Bacall possesses an imperious, heavy-lidded stare which could reduce Jeeves to jelly, and cat-family lips that were certainly not moulded to murmur Portia's "quality of mercy" speech. The part gives her the chance to pose with a cigar on a balcony and smile with proprietorial condescension at husbands eight, nine and 10 (all played, very amusingly, by John Hodgkinson). She also gets the opportunity to be carted round in a Louis Quinze sedan chair by her pair of pet criminal heavies, though where the stage directions suggest "a face as impassive as that of an ancient idol", Bacall gives the impression, at times, of having turned into her own Tussaud waxwork.

Never less than competent, the performance is under-energised and lacking in strangeness and charge. In the celebrated Complicite production, Kathryn Hunter was mesmeric and highly middle-European, playing Claire as a corporeal first cousin of Antony Sher's scuttling, spider-on-crutches Richard III. You felt, from the intensity she radiated, that she could have devoured the whole town.
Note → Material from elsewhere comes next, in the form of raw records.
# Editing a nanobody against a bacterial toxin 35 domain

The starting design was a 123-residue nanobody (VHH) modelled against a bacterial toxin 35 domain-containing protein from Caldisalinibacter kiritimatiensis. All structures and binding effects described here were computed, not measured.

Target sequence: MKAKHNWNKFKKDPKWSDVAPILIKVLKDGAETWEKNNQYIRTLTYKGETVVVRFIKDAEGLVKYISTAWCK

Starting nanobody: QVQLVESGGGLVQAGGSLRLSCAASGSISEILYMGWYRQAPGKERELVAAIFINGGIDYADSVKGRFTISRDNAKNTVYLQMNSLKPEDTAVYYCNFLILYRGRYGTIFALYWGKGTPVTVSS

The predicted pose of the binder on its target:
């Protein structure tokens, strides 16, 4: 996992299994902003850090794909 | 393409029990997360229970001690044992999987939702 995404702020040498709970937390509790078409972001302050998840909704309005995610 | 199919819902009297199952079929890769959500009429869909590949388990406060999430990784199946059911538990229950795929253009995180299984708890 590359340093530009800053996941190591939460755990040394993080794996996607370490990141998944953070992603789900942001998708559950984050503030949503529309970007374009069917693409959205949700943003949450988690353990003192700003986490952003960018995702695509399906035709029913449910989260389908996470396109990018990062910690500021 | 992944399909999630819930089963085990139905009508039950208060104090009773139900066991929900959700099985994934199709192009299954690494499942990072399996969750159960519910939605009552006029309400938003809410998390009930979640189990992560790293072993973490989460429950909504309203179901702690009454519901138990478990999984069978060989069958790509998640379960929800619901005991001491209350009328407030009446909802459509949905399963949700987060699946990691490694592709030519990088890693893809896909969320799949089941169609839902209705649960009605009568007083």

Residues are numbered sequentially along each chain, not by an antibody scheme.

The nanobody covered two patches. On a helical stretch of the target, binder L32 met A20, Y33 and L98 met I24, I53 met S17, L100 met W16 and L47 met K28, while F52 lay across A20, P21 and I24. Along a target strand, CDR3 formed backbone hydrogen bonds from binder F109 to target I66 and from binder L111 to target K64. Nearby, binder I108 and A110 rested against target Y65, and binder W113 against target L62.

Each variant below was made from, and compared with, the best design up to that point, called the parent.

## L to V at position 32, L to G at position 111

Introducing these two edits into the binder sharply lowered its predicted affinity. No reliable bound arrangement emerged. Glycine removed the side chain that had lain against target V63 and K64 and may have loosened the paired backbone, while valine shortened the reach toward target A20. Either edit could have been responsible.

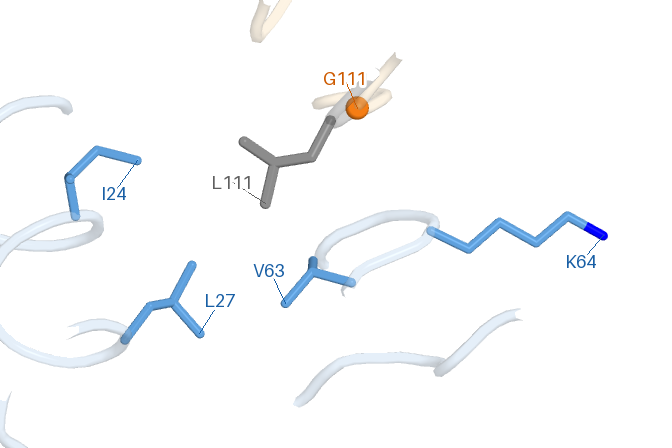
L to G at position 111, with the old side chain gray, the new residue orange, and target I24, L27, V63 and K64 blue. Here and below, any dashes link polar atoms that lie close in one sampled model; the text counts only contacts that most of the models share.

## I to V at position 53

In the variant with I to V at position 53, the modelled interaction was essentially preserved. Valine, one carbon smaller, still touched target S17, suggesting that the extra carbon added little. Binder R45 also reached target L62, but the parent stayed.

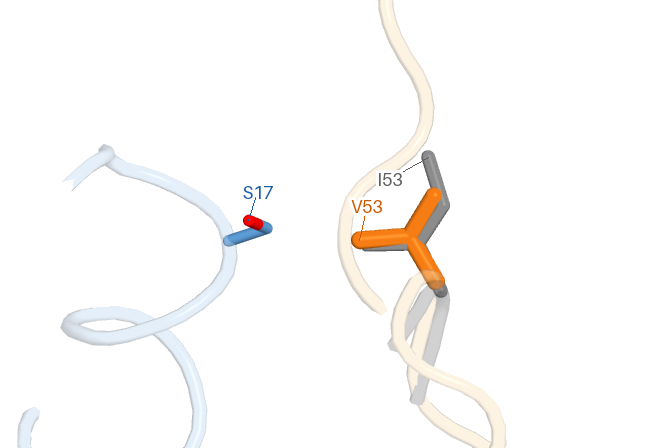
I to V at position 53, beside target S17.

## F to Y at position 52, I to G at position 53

The darkly fantastical side of this anti-heroine gets short shrift here, although when Bacall refers to the various false limbs Claire has had fitted as a result of being the creepy sole survivor of various disasters, the claim is so palpably false that the comic unnaturalness of the alleged assemblage makes no impact at all.

With the town looking at first like some beleaguered, rusting scrapyard, the production conveys well the black humour of the inhabitants' steady slippage into an avid consumerism that spells inevitable death for Alfred Ill, Joss Ackland's shopkeeper who, in another life, was Claire's lover and downfall. Though he seems a bit too patrician, vocally, for the part, Ackland transmits a very affecting sense of the tragic humanity this character discovers in himself during the ordeal. As all the townsfolk busy themselves turning a blind eye to their own uneasy consciences, Ackland shows you a man who has belatedly learnt to contemplate without illusion the state of his own soul.

Two things puzzle me. Because he believes his actions turned Claire into the monster she has become (and hence exposed the town to this awful moral test), Ill eventually feels he must allow fate to take its course without protest. But if he's concerned for the spiritual well-being of the community, why not commit suicide, as the mayor asks, and absolve them of the need to stoop to murder? Secondly, given that Claire had taken the precaution of totally bankrupting the town before she swooped in with her proposal, doesn't this mean that Durrenmatt's parable is rigged and that not even his heroine is absolutely confident about the irresistibility of greed?